Calculating Therapeutic Compliance
An Ethnographic Account of Numerical Inference and Interference in Mobile Health Care
Abstract
This article discusses calculation practices in the development of a monitoring device, aimed at improving therapeutic compliance of children and teenagers suffering from a deformation of the spine. In managing the complexities of physical parameters, therapeutic measures and interventions in every day life, numbers are central participants in inferring from and interfering into bodies and behaviours. Numbers are input and output of such monitoring systems, translating, circulating and visualizing body conditions, therapeutic effects and suggesting action. At the core of this generative process of capturing and interpreting data are algorithms as common participants of managing the complexities of vast amounts of data and providing the basis for interference in people’s lives. They process data and provide seemingly unambiguous numerical outcome, based on mathematical-technological processing of information. Attending to the incremental process of “learning algorithms” as central part of the system’s development allows me to describe the robustness of certain modes of inference.

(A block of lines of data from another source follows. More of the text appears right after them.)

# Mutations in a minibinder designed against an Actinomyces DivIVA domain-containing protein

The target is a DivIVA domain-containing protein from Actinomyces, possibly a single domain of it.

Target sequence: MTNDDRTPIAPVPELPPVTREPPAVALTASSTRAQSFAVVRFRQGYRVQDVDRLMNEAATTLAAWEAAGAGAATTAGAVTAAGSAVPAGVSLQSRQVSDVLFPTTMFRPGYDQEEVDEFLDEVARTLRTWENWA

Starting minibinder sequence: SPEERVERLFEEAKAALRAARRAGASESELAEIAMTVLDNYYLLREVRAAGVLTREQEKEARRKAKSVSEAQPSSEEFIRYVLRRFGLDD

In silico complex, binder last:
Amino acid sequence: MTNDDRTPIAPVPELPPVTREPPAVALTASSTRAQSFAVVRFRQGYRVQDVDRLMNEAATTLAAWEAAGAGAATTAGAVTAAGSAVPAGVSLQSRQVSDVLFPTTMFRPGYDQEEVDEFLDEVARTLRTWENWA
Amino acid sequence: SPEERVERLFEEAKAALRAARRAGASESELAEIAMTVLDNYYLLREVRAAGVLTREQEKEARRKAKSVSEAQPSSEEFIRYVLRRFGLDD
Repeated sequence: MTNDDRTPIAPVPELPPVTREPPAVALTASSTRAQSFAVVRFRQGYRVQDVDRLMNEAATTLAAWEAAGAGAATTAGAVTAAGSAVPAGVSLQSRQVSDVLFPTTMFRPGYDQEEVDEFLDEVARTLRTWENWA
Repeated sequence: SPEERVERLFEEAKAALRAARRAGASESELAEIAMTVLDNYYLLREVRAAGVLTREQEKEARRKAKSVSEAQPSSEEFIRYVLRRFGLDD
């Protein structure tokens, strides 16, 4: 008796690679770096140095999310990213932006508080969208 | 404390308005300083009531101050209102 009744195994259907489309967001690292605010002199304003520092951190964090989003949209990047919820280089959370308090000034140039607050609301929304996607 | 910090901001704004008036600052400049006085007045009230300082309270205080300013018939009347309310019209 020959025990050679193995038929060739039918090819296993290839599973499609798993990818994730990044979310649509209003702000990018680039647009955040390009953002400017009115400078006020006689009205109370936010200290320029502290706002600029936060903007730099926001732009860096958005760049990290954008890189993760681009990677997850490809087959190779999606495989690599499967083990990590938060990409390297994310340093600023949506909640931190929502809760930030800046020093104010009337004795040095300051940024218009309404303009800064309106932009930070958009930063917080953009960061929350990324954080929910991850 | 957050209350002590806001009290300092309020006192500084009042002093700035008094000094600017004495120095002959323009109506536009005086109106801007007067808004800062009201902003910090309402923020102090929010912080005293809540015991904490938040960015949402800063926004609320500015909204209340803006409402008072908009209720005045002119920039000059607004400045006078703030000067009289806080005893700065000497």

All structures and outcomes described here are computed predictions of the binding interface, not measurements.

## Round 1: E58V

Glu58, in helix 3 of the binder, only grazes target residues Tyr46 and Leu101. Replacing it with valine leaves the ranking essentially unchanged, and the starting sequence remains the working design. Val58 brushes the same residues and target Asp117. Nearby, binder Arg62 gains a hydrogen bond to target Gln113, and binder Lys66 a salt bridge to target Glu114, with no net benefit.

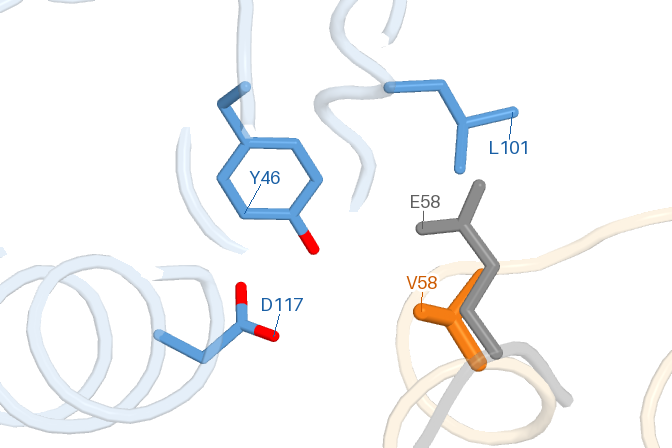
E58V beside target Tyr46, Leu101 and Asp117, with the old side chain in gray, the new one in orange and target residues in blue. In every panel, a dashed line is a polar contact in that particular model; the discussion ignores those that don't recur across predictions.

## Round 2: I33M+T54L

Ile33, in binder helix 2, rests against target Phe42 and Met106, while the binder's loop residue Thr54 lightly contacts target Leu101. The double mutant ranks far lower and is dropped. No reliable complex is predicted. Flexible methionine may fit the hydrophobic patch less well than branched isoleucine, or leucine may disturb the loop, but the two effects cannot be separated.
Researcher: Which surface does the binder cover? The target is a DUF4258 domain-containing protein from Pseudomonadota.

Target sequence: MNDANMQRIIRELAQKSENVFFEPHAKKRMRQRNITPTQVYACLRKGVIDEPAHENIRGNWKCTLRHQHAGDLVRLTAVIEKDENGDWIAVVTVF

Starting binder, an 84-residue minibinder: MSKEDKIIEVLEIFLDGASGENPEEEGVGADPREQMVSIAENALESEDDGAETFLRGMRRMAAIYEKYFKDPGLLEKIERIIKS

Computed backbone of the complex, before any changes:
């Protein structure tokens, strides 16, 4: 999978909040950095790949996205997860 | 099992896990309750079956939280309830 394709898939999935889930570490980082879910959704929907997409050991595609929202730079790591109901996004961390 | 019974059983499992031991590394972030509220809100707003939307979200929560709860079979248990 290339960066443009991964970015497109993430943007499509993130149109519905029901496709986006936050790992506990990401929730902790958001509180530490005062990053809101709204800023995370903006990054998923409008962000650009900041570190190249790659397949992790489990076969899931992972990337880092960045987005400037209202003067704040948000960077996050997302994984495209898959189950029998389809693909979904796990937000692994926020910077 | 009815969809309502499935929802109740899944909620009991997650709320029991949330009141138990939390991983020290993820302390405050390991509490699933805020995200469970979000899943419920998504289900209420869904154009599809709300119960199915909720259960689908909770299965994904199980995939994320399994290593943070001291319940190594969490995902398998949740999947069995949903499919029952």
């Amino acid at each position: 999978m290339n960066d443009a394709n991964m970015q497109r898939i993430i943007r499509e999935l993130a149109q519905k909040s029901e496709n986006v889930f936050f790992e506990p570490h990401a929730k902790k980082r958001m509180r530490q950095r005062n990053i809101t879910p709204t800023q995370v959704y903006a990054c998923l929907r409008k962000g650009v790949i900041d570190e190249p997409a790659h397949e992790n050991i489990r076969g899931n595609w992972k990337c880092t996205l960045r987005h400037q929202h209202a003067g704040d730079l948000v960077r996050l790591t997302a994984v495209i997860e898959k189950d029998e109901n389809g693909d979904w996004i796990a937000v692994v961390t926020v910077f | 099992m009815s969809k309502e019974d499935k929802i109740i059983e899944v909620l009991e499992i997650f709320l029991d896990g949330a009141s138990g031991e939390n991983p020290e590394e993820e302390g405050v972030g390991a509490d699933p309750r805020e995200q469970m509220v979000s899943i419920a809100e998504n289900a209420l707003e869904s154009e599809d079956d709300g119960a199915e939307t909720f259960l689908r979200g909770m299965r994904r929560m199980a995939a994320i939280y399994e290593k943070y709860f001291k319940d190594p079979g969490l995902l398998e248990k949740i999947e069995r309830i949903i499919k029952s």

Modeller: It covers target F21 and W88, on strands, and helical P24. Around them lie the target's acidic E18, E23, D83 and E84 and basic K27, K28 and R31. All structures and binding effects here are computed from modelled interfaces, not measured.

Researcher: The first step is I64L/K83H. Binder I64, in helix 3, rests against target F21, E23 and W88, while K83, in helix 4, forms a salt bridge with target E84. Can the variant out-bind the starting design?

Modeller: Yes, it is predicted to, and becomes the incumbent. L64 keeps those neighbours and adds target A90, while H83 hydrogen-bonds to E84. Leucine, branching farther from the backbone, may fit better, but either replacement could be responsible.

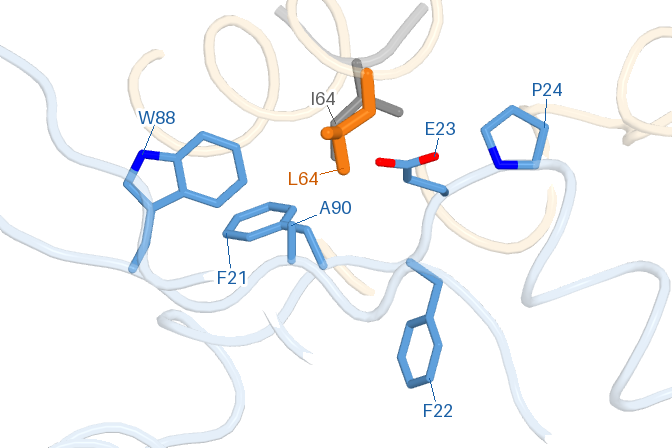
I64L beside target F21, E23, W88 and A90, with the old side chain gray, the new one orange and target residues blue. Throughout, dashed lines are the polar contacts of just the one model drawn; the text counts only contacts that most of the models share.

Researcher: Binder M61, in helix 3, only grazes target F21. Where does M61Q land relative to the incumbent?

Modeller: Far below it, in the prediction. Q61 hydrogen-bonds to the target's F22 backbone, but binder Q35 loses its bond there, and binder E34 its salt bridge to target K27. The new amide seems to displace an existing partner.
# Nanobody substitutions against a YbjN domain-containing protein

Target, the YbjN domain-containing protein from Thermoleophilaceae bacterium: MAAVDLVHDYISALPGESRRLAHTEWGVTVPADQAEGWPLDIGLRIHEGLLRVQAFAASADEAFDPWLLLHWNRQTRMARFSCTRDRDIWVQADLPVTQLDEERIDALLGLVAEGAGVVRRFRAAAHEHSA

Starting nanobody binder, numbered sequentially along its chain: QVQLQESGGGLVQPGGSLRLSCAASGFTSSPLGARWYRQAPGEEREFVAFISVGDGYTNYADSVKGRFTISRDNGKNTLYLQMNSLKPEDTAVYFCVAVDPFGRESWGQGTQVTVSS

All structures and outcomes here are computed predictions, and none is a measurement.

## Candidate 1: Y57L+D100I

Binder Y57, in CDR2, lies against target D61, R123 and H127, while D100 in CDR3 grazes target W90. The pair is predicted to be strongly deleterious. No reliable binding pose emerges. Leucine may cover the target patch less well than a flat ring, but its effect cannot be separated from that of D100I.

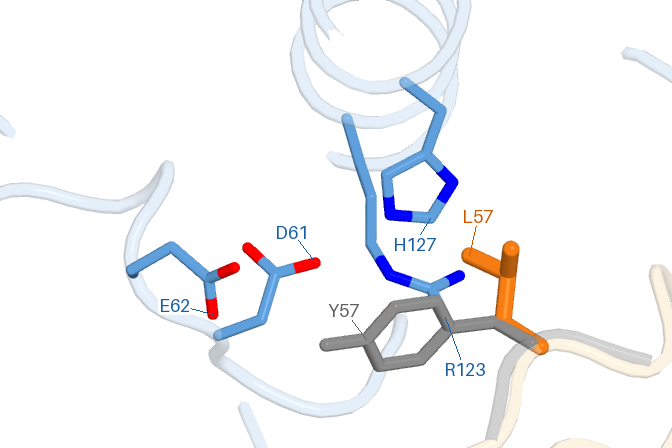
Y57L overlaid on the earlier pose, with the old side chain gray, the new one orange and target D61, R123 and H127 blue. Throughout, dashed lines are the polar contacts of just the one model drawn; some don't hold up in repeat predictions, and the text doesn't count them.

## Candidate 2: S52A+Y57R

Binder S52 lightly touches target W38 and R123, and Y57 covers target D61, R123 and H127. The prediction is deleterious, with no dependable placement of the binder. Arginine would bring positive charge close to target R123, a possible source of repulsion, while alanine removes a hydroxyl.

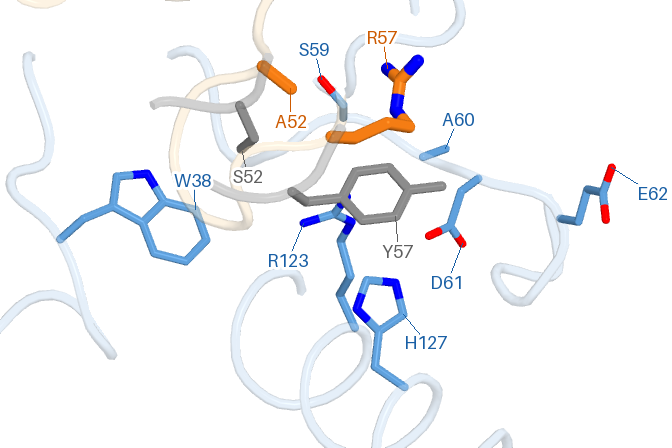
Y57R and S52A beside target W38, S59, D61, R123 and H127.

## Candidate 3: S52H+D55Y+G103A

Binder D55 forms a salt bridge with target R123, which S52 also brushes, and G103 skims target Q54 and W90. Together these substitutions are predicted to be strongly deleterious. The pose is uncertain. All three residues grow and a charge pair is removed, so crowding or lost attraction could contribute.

Beyond using the specific case as an exemplary for computer-based numerical inference and interference, the article is an attempt to probe and complement two theoretical approaches to the numerical management of complexity: Helen Verran’s focus on numbers’ performative properties and the potential tensions arising from divergent numerical orderings; and Paul Kockelman’s sieving of inferential and indexical chains along the generation of meaning and ontological transformativities.